For the entries that follow, tally the lines holding the string "stays". Give the total and nothing else.

**SUPPLIED INFORMATION:**
>>

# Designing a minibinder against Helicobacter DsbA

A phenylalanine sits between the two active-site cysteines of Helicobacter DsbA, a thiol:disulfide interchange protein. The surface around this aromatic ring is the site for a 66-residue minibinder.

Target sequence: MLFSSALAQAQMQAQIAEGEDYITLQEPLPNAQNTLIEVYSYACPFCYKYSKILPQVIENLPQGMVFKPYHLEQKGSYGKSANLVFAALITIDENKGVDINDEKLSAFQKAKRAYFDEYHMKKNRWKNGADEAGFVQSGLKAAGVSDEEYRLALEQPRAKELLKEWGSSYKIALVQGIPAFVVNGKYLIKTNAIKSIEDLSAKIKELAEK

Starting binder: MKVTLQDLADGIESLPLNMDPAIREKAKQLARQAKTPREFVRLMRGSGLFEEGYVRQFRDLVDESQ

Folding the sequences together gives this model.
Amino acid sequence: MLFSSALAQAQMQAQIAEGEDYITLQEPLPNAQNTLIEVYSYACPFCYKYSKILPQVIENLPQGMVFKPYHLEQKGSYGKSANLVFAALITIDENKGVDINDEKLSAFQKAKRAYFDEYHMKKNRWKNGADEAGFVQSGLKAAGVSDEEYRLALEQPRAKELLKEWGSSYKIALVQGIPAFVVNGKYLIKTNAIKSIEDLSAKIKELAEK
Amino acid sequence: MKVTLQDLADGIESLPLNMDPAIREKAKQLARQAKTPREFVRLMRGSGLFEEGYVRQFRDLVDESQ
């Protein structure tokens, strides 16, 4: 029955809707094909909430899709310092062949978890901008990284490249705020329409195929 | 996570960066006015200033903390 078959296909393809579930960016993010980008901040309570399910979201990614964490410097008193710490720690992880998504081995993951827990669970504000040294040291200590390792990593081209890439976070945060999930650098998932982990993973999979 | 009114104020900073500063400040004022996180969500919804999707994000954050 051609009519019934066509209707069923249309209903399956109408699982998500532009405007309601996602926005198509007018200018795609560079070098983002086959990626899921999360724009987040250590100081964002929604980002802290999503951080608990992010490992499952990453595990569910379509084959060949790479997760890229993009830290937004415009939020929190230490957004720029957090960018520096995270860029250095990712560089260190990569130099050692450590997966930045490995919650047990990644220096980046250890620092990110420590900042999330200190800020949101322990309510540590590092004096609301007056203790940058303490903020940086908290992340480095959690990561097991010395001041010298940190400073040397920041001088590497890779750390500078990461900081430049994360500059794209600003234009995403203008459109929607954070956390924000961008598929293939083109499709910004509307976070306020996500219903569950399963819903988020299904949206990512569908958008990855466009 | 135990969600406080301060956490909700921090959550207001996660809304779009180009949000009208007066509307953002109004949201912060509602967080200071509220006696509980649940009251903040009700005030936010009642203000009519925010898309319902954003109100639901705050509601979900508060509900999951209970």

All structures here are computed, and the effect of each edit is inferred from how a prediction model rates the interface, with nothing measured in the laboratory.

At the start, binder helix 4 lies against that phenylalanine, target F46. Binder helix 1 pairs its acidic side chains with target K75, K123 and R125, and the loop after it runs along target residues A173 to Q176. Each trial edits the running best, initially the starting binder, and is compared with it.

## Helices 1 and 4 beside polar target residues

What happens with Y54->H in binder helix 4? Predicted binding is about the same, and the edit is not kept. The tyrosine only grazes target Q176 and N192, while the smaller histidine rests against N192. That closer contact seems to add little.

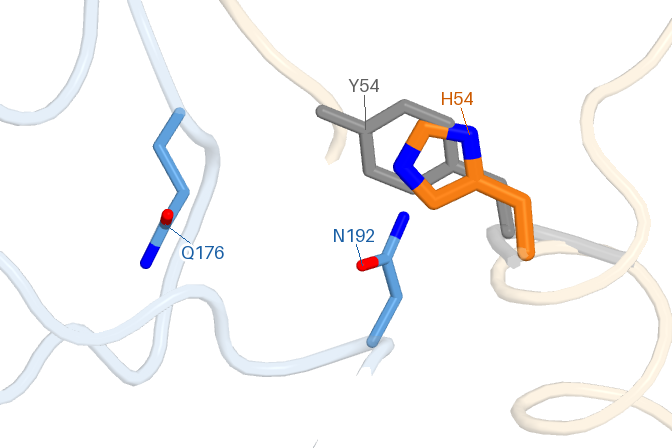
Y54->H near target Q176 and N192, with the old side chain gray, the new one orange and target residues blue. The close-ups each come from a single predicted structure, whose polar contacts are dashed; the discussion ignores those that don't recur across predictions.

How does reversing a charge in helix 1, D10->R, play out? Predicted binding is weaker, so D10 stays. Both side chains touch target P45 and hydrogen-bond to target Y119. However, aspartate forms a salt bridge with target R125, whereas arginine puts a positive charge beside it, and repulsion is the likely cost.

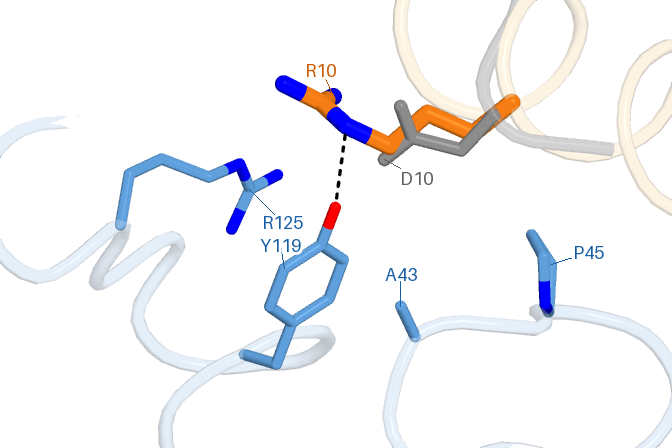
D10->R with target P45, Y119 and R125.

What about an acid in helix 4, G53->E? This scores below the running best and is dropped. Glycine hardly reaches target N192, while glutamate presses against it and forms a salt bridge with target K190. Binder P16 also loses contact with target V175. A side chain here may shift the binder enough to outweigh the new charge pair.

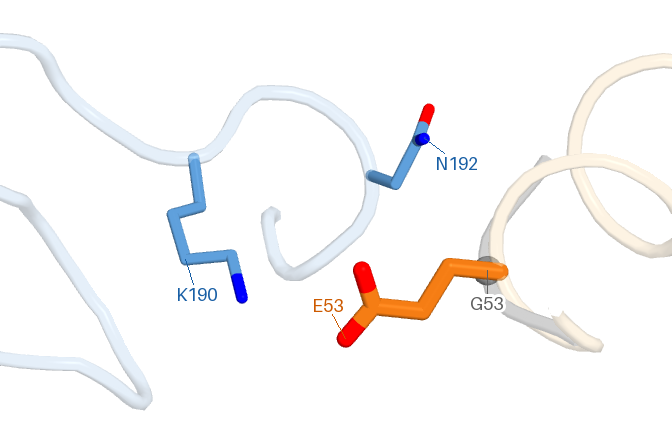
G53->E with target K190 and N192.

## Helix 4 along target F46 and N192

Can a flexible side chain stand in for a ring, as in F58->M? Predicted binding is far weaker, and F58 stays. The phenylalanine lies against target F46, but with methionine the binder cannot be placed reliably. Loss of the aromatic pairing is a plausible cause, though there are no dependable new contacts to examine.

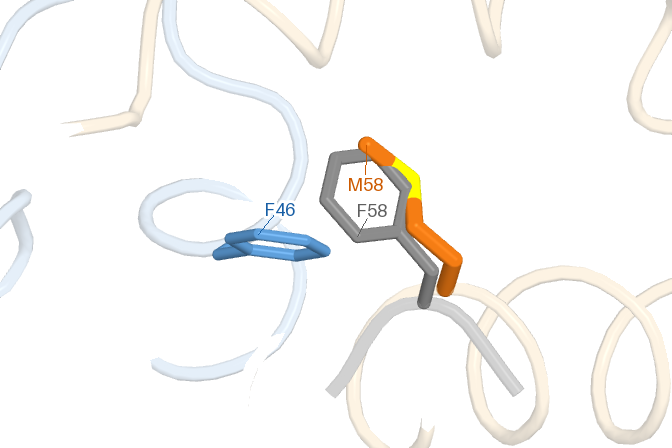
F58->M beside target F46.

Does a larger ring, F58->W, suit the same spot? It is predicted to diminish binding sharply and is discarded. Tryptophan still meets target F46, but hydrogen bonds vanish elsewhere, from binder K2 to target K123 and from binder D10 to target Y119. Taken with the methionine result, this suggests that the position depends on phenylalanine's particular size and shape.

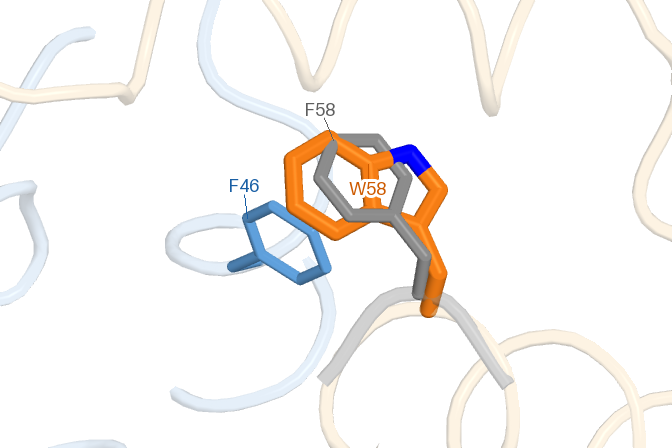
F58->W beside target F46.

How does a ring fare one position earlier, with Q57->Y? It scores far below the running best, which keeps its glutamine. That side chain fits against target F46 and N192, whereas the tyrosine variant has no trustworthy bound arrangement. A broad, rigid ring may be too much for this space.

<<

**THE COMPLETED TASK:** 2